Abstracts
Résumé
L'auteur fait quelques réflexions sur certains des aspects nouveaux que le Code du Travail contient en regard des lois qui l’ont précédé et tente certaines critiques d’ensemble.
Abstract
Perhaps it is too soon to give a final opinion on a legislation as young and complex as the Quebec Labor Code.
It is difficult to criticize it for two reasons :
1.—On the one hand the actual Code is in fact the amalgamation of already existing laws.
2.—On the other hand, the new principles brought by the innovations do not find their places in this piece of legislation and do not influence the general economy of the law in a satisfactory manner.
I will not make a detailled criticism of the Code, I will discuss it from the actual state of things and, in concluding, I will try a few criticisms of the whole and a look of the future of this legislation.
THE RIGHT OF ASSOCIATION AND « CADRES » UNIONISM
One of the main innovations brought by the Labor Code was the extension of the right of association to certain categories of workers who were not considered as wage-earners by the old labor laws.
If the Code gave the professional the right of association, it continued to refuse the title of wage-earners to those who represent the employer in his relations with his employees. The Code did not fulfil all the sociological requirements over this point.
Anyway the professional world uses more and more the unionist formula and it is, I think, an irreversible trend. Would not it be time for the legislator to adapt his labor laws in order to prevent conflicts coming from these people ?
Regarding the civil servants, I think that the Code has made a step toward evolution that no one will deny. The Civil Service Act facilitates the application of the right of association by two different dispositions :
1.—In section 71, it is said that the certification of professional groups will be granted only upon the recommandation of a joint committee constituted for such purpose by the Lieutenant-Governor in Council and one half of the members of which are representatives of the group concerned and if a conflict takes place, the Quebec Labor Relations Board shall decide.
2.—Also the section which allows many professional groups to be constituted in association in order to be certified and to negotiate.
NEGOTIATION, CONCILIATION AND DELAYS PRECEDING THE RIGHT TO STRIKE
We know that the Labor Code has considerably simplify and shorten the procedures regarding negotiations, conciliation and delays preceding the right to strike or lockout.

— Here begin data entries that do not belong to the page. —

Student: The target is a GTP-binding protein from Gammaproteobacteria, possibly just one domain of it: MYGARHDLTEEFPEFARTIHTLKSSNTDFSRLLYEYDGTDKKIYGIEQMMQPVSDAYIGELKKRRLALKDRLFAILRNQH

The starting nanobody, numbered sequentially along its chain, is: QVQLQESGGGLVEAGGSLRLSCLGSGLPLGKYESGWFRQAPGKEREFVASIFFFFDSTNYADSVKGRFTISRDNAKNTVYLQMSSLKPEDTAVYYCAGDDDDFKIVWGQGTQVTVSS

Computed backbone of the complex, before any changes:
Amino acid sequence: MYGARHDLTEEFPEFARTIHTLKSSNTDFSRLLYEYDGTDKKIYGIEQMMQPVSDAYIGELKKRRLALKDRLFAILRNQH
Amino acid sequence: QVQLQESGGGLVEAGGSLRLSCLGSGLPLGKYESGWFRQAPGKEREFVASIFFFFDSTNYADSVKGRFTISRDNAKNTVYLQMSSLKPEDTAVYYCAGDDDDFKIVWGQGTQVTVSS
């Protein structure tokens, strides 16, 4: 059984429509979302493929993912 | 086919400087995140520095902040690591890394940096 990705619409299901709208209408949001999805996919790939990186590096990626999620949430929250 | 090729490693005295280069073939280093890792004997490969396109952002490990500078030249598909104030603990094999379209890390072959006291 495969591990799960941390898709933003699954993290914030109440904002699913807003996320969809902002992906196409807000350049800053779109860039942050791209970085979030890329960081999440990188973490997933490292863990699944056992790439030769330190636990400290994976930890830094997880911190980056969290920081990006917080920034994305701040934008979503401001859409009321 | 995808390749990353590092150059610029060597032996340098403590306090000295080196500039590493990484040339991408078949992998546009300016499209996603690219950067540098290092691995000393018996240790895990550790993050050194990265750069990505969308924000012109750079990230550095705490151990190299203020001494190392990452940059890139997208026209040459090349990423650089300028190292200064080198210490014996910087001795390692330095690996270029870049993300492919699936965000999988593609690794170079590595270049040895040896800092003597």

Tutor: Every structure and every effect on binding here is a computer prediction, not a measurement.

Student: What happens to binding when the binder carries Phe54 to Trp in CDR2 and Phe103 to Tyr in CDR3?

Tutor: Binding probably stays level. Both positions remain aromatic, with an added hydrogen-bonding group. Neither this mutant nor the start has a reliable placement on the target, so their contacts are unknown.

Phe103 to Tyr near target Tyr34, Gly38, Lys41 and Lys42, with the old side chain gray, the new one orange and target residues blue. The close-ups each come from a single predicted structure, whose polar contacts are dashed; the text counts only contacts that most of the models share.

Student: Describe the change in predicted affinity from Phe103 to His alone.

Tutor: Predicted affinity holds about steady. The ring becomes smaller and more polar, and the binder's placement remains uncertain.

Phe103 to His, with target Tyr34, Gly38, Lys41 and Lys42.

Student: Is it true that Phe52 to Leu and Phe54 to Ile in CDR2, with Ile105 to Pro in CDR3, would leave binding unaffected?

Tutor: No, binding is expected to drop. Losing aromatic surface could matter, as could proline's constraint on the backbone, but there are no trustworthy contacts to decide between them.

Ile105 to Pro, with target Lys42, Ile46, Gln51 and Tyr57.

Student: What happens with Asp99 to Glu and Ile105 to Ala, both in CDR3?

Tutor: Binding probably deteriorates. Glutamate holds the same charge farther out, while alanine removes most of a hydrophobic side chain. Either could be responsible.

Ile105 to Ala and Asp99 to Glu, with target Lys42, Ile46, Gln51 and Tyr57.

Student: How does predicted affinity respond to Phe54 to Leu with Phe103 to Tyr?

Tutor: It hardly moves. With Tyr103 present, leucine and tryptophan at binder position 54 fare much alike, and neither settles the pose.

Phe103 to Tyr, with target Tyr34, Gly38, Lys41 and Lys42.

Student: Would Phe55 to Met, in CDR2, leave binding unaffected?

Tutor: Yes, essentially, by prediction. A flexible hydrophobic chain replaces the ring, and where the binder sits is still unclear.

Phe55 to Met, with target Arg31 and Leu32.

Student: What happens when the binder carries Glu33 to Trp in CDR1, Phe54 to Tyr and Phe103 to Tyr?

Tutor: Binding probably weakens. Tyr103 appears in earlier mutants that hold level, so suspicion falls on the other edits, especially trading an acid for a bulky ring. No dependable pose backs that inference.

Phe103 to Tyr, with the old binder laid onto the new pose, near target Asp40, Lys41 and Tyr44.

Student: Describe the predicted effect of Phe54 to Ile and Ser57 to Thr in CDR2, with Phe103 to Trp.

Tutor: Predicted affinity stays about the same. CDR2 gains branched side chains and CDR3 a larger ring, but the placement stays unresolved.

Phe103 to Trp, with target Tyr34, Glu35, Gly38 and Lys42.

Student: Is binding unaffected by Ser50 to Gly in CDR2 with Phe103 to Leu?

The government has ceased its many intervention thus giving a much more responsible and serious character to the negociations and parties involved.
However there is a great weakness in our present Code : the right to strike or lockout depends upon the notice provided for in section 42. Consequently the parties are tempted to skip direct negotiations in order to ask conciliation before the proper time. It is surely not the intention of section 42 of the Code. In my opinion, it would be wise to dissociate entirely the delays preceding the right to strike or lockout from conciliation. Would not it be possible to consider a regime similar to the american Taft-Hartley Act in which conciliation is volontary and offered to the parties but not imposed. It would then be possible to adjust the delays preceding the right to strike or lockout.
SUB-CONTRACTING
This problem has raised many discussions in the industrial and juridical world since the carrying of the Labor Code.

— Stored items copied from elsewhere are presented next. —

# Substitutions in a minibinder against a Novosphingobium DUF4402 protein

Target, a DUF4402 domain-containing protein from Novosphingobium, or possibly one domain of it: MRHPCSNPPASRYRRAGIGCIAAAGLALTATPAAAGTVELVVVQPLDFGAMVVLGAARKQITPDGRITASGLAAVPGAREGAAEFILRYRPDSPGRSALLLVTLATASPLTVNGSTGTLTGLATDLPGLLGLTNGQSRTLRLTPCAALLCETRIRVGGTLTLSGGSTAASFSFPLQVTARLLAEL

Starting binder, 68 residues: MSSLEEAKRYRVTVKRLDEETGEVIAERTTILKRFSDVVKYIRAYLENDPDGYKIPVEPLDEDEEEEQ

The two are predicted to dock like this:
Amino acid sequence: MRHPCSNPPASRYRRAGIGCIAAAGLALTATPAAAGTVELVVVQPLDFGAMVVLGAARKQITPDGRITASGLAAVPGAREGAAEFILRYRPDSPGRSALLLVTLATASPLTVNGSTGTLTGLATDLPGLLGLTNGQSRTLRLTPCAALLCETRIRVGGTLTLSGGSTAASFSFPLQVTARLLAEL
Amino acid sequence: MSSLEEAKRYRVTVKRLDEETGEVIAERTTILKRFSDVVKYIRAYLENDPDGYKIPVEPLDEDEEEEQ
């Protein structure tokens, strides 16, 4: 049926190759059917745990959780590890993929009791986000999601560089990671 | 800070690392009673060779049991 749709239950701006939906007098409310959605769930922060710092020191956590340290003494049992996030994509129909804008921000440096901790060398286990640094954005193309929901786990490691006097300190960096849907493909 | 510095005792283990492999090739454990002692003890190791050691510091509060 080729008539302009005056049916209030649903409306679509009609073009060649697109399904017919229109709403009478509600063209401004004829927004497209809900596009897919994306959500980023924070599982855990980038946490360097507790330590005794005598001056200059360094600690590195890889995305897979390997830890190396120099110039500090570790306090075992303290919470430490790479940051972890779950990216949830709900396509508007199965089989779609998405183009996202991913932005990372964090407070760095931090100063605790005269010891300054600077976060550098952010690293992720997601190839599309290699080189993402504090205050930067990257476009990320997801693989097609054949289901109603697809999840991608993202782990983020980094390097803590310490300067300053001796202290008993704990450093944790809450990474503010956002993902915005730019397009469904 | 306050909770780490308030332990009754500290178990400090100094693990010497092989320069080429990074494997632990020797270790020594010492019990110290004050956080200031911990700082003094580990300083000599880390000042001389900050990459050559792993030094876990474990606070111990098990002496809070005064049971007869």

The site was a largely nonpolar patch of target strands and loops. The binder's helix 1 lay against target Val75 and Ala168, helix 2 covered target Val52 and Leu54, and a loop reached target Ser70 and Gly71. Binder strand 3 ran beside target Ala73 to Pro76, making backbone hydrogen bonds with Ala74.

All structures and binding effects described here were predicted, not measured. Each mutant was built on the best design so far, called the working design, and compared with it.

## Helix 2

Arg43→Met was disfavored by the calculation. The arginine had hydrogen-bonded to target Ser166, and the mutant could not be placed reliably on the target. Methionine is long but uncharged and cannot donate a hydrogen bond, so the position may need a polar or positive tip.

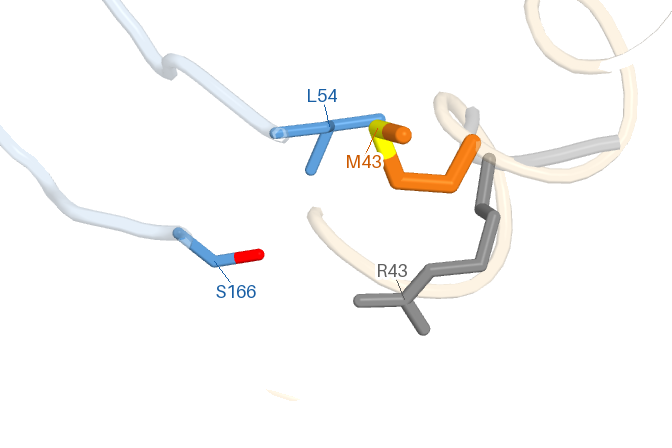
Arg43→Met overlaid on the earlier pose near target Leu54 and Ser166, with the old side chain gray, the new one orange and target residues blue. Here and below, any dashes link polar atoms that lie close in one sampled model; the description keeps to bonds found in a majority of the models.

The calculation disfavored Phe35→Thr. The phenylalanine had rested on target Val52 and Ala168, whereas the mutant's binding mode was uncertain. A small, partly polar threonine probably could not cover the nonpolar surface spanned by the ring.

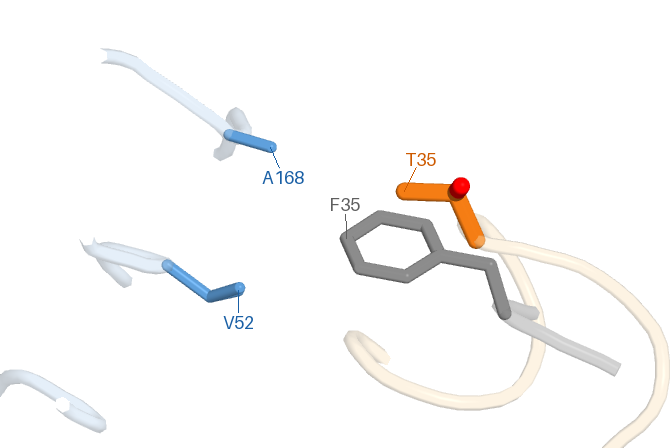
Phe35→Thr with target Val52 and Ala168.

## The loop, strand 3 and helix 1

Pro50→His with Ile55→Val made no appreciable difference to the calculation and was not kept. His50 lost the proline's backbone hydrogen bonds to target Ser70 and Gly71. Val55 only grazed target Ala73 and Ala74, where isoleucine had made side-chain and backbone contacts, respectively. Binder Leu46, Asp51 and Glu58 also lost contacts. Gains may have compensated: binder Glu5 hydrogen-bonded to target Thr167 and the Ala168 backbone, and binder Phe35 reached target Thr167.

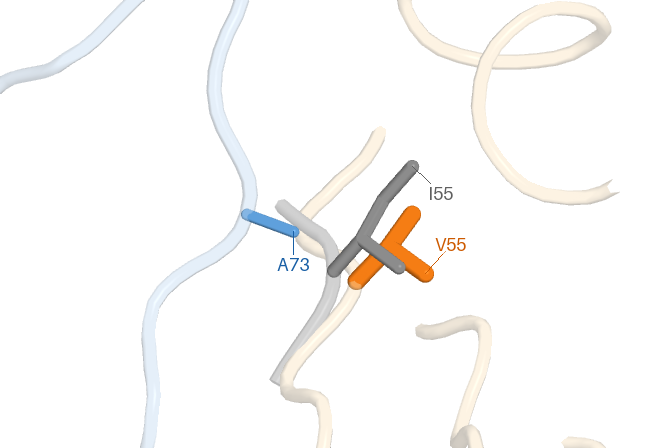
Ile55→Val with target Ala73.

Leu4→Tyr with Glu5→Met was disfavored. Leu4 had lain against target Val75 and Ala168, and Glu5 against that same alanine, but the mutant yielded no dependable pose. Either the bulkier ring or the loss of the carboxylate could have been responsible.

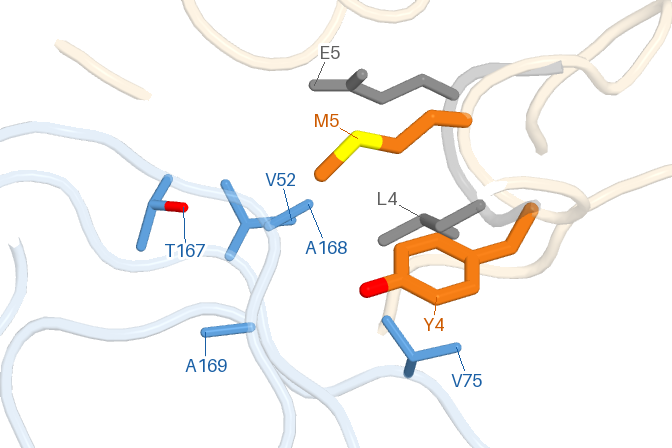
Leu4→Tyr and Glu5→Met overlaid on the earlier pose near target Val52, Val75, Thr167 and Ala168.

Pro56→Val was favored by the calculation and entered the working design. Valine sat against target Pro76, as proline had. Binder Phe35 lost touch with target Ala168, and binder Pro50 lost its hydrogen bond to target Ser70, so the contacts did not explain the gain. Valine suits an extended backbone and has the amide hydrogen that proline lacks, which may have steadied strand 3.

I think that the difficultes brought by section 36 are due to the complexity of the problems created by this industrial practice regarding modern collective agreements are to the fragmentary character of the decisions accumulated up to date.
But a fact remains : the problem of sub-contracting is not yet settled and the Code satisfied almost nobody by its section 36.
The problems come from the fact that people still assimilate the firm to the employer : this is thus a juridical notion of the firm while in fact it is in the first place a technical, social and economical notion.
THE RIGHT TO STRIKE IN THE PUBLIC SERVICES
We assist here to a radical change of our labor relation policies and of our labor laws which prohibited since 1944 the right to strike to employees of such services, contrary to most of other north american legislations.
The question hereby raised is not to know what was the result of the new attitude adopted by our legislator, but to know, if, by allowing the use of the right to strike to the majority of the wage-earners in the public services, the measures foreseen in the Code in order to limit its length and effects are really adequate since the coming into force of the Code ? The answer is quite difficult to give. It seems that the measures of section 99 concerning the eight days' prior written notice to the Minister, the board of inquiry and the injunction failed to attain the purposes they were established for.
Many people criticized the legislator about its measure putting into the hands of a judge of the Superior Court powers which normally should have stayed in the hand of the political authority. I agree entirely with this criticism. But I think that if the government wants to keep this procedure working, he must give it some teeth. He should use it when necessary and penalize anyone who refuse to obey it. Otherwise it is anarchy.
CONCLUSION
The only way, to my thinking, to avoid the perpetuance of the present malaise in certain sectors is to allow the wage-earners organizations an increased participation to higher bodies studying their problems. This cannot be done if contestation and negotiation stay at their present level with their well known structures and mecanisms. A renovated Labor Code would do quite a lot in our opinion to help such changes.
I think, with many others, that it is urgent to have a serious study made in Quebec on our labor laws and on all our industrial relation system, as it is already underway in Ontario, in Ottawa, and in many other Canadian provinces.